Items from a dataset
+ + + +

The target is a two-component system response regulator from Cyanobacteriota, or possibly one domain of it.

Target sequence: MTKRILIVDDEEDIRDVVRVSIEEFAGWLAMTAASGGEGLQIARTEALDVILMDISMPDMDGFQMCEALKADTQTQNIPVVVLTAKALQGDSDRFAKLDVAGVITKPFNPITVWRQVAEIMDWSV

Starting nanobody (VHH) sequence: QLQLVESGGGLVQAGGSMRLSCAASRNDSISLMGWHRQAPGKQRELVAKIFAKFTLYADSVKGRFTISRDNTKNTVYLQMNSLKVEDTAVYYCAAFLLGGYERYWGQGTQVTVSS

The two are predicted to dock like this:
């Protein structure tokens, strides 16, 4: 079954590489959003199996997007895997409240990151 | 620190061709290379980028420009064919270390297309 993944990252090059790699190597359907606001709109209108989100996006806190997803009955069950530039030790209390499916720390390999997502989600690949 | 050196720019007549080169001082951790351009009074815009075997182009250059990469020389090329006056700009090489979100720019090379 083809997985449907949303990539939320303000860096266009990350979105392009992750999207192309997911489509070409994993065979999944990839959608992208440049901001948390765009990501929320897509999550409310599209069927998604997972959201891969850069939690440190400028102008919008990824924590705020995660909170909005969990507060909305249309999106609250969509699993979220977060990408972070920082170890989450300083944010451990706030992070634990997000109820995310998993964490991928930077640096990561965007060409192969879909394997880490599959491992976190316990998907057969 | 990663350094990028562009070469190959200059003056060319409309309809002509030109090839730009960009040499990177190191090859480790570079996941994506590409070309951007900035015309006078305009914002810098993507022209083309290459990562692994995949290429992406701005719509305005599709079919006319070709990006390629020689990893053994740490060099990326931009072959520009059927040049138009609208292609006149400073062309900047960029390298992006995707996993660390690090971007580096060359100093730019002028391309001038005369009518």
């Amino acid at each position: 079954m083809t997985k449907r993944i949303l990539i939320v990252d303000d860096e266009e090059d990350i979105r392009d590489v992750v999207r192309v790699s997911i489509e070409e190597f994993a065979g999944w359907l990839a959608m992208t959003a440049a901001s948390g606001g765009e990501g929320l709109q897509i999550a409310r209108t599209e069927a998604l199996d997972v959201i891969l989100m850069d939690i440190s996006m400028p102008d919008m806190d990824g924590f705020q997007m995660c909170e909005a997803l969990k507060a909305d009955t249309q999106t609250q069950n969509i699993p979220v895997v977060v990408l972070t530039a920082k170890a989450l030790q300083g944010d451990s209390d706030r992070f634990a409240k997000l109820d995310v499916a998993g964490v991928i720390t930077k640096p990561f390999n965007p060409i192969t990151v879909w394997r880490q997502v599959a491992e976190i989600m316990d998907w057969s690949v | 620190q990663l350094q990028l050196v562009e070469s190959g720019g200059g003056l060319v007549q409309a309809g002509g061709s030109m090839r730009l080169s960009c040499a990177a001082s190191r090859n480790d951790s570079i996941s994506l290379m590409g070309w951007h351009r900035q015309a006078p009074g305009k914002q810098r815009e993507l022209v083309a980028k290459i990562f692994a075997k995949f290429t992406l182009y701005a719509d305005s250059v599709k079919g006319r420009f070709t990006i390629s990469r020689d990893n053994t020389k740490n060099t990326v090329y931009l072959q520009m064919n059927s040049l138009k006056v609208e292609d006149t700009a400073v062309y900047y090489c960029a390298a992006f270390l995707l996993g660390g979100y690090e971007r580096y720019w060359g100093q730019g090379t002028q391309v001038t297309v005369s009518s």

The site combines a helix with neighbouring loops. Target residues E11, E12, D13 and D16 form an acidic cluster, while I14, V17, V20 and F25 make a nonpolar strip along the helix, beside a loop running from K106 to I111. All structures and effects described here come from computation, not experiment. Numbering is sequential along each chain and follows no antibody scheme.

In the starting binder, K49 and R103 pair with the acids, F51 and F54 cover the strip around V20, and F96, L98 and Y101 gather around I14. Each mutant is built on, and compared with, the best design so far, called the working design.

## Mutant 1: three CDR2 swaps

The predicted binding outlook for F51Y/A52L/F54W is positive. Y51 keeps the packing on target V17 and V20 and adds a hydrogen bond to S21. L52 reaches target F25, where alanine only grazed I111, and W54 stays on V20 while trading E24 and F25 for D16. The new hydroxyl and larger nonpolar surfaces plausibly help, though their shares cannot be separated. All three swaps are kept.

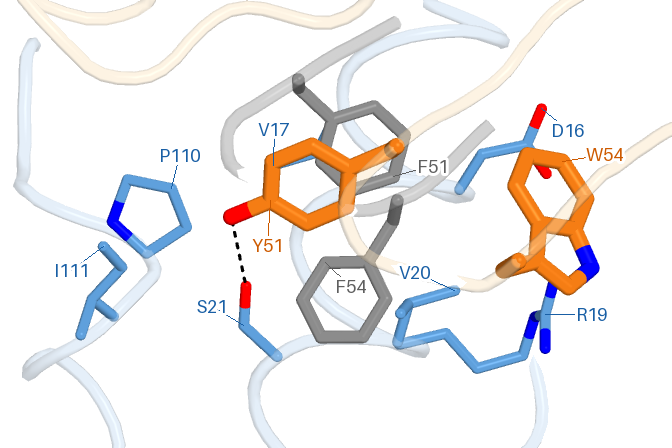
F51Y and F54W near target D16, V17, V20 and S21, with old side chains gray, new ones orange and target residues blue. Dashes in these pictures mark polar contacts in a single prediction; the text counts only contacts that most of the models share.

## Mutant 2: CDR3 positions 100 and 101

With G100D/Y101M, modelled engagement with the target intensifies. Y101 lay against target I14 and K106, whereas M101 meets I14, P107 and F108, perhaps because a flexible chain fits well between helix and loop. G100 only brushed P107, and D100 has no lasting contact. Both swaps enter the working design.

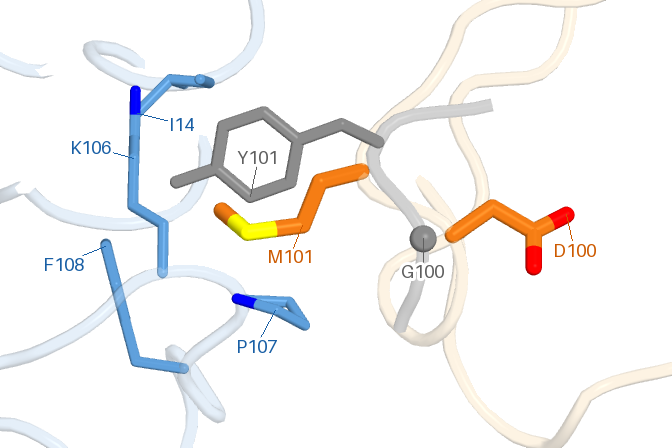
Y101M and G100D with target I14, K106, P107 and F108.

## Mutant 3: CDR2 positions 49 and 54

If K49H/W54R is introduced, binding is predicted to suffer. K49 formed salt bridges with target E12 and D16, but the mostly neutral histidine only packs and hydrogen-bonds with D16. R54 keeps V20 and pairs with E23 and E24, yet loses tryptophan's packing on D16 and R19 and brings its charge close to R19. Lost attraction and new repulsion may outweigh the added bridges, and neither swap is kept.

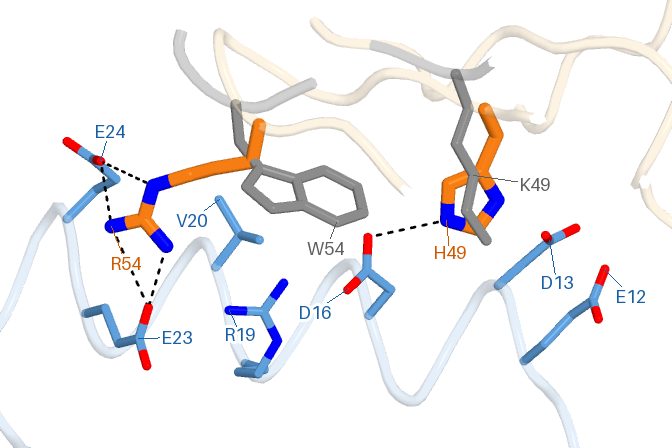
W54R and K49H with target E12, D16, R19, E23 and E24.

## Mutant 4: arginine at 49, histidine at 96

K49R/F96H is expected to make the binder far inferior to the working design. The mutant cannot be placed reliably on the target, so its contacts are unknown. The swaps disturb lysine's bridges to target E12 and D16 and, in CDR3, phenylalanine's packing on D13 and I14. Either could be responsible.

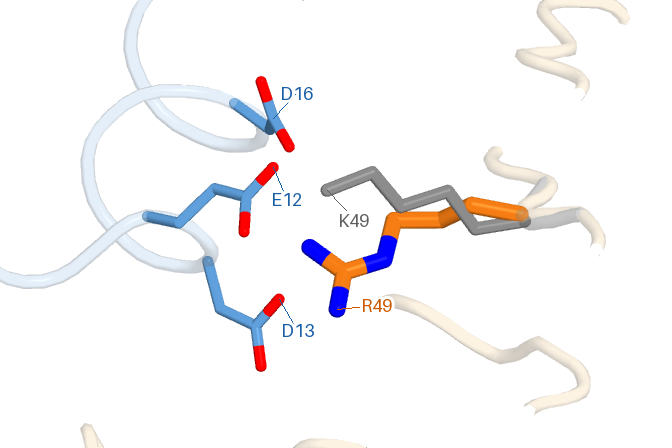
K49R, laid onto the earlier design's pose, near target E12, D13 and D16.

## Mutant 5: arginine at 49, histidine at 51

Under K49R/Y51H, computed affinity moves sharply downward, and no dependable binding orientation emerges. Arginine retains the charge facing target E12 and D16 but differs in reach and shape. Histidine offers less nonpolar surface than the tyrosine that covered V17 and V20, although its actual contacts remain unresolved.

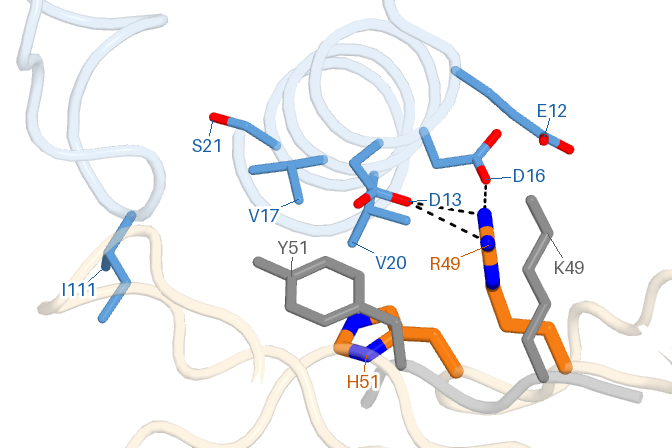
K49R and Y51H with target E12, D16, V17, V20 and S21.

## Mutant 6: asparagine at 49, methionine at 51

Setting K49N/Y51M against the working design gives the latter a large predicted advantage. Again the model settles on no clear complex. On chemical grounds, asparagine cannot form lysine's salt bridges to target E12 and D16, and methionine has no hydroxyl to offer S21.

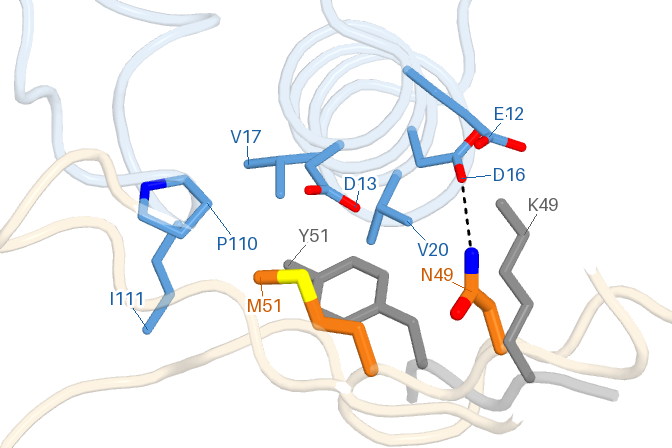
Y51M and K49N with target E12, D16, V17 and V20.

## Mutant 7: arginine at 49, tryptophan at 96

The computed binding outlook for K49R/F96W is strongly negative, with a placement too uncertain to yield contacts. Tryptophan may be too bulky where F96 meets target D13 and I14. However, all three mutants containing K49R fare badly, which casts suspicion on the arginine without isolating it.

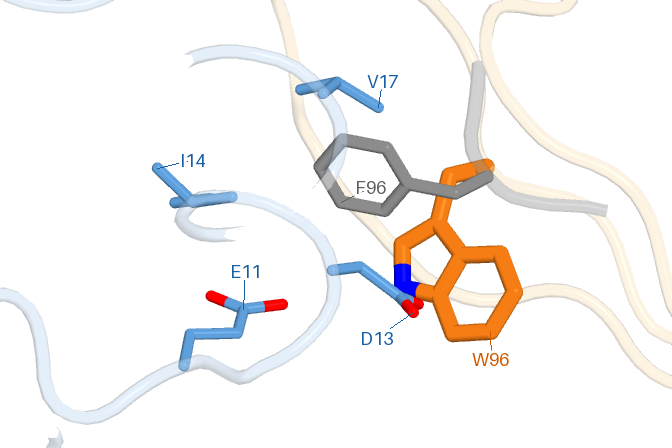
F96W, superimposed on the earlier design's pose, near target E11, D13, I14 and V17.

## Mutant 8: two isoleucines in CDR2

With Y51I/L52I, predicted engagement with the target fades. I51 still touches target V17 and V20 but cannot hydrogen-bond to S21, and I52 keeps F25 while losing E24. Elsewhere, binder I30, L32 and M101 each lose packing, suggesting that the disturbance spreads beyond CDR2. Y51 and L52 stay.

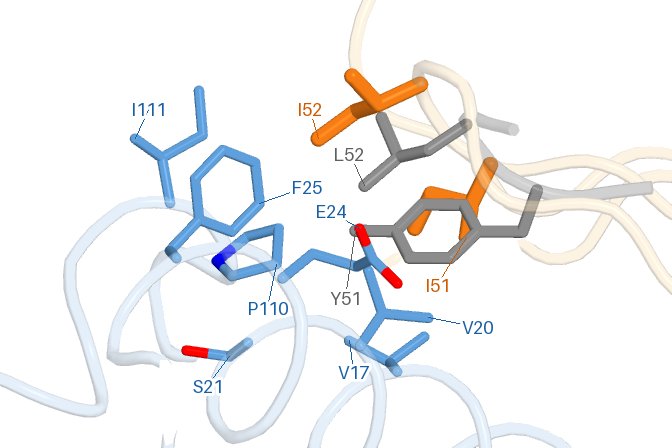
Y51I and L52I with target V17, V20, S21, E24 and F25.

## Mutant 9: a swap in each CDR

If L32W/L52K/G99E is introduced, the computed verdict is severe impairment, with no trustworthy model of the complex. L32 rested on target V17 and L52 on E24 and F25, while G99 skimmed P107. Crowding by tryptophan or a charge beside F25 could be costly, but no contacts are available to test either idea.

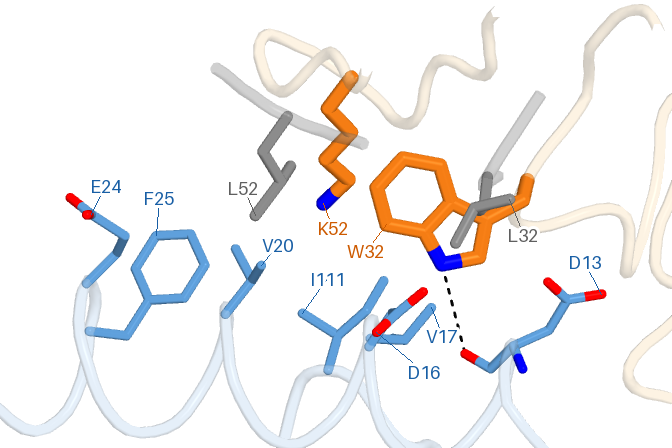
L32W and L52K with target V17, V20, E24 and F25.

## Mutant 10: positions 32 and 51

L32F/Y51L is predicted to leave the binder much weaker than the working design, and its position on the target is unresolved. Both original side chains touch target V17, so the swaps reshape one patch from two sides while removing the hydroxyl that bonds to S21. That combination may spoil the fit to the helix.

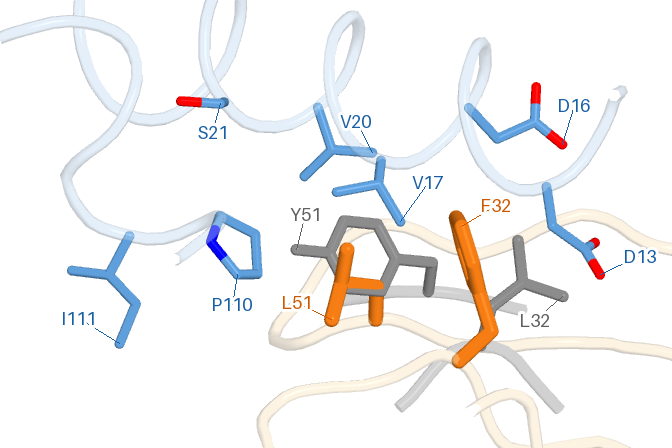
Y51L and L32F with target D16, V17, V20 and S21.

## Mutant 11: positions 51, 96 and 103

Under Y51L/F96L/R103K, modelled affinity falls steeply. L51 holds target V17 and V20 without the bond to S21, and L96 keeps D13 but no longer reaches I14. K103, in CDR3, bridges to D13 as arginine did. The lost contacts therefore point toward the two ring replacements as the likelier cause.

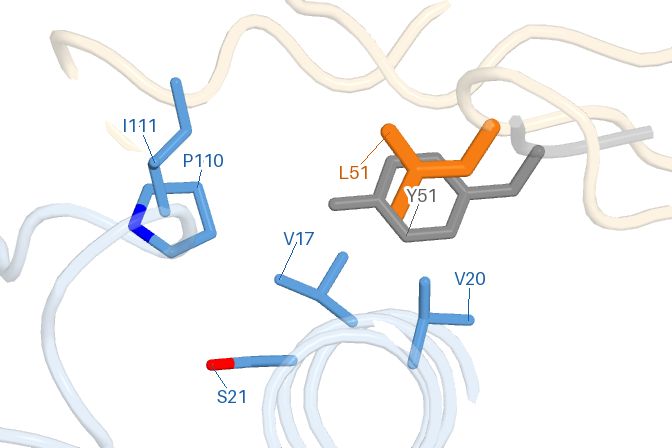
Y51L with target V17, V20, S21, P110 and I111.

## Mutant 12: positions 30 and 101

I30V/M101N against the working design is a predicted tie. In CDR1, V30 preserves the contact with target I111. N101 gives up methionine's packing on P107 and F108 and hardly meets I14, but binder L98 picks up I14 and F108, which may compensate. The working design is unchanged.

+ + + +

- **PROMPT**: Text only, no pictures: please print exactly the lines above from the line with "Setting K49N/Y51M against" up to and including the line with "## Mutant 7: arginine at 49, tryptophan at 96", and nothing else.

- **TASK RESPONSE**:
Setting K49N/Y51M against the working design gives the latter a large predicted advantage. Again the model settles on no clear complex. On chemical grounds, asparagine cannot form lysine's salt bridges to target E12 and D16, and methionine has no hydroxyl to offer S21.

Y51M and K49N with target E12, D16, V17 and V20.

## Mutant 7: arginine at 49, tryptophan at 96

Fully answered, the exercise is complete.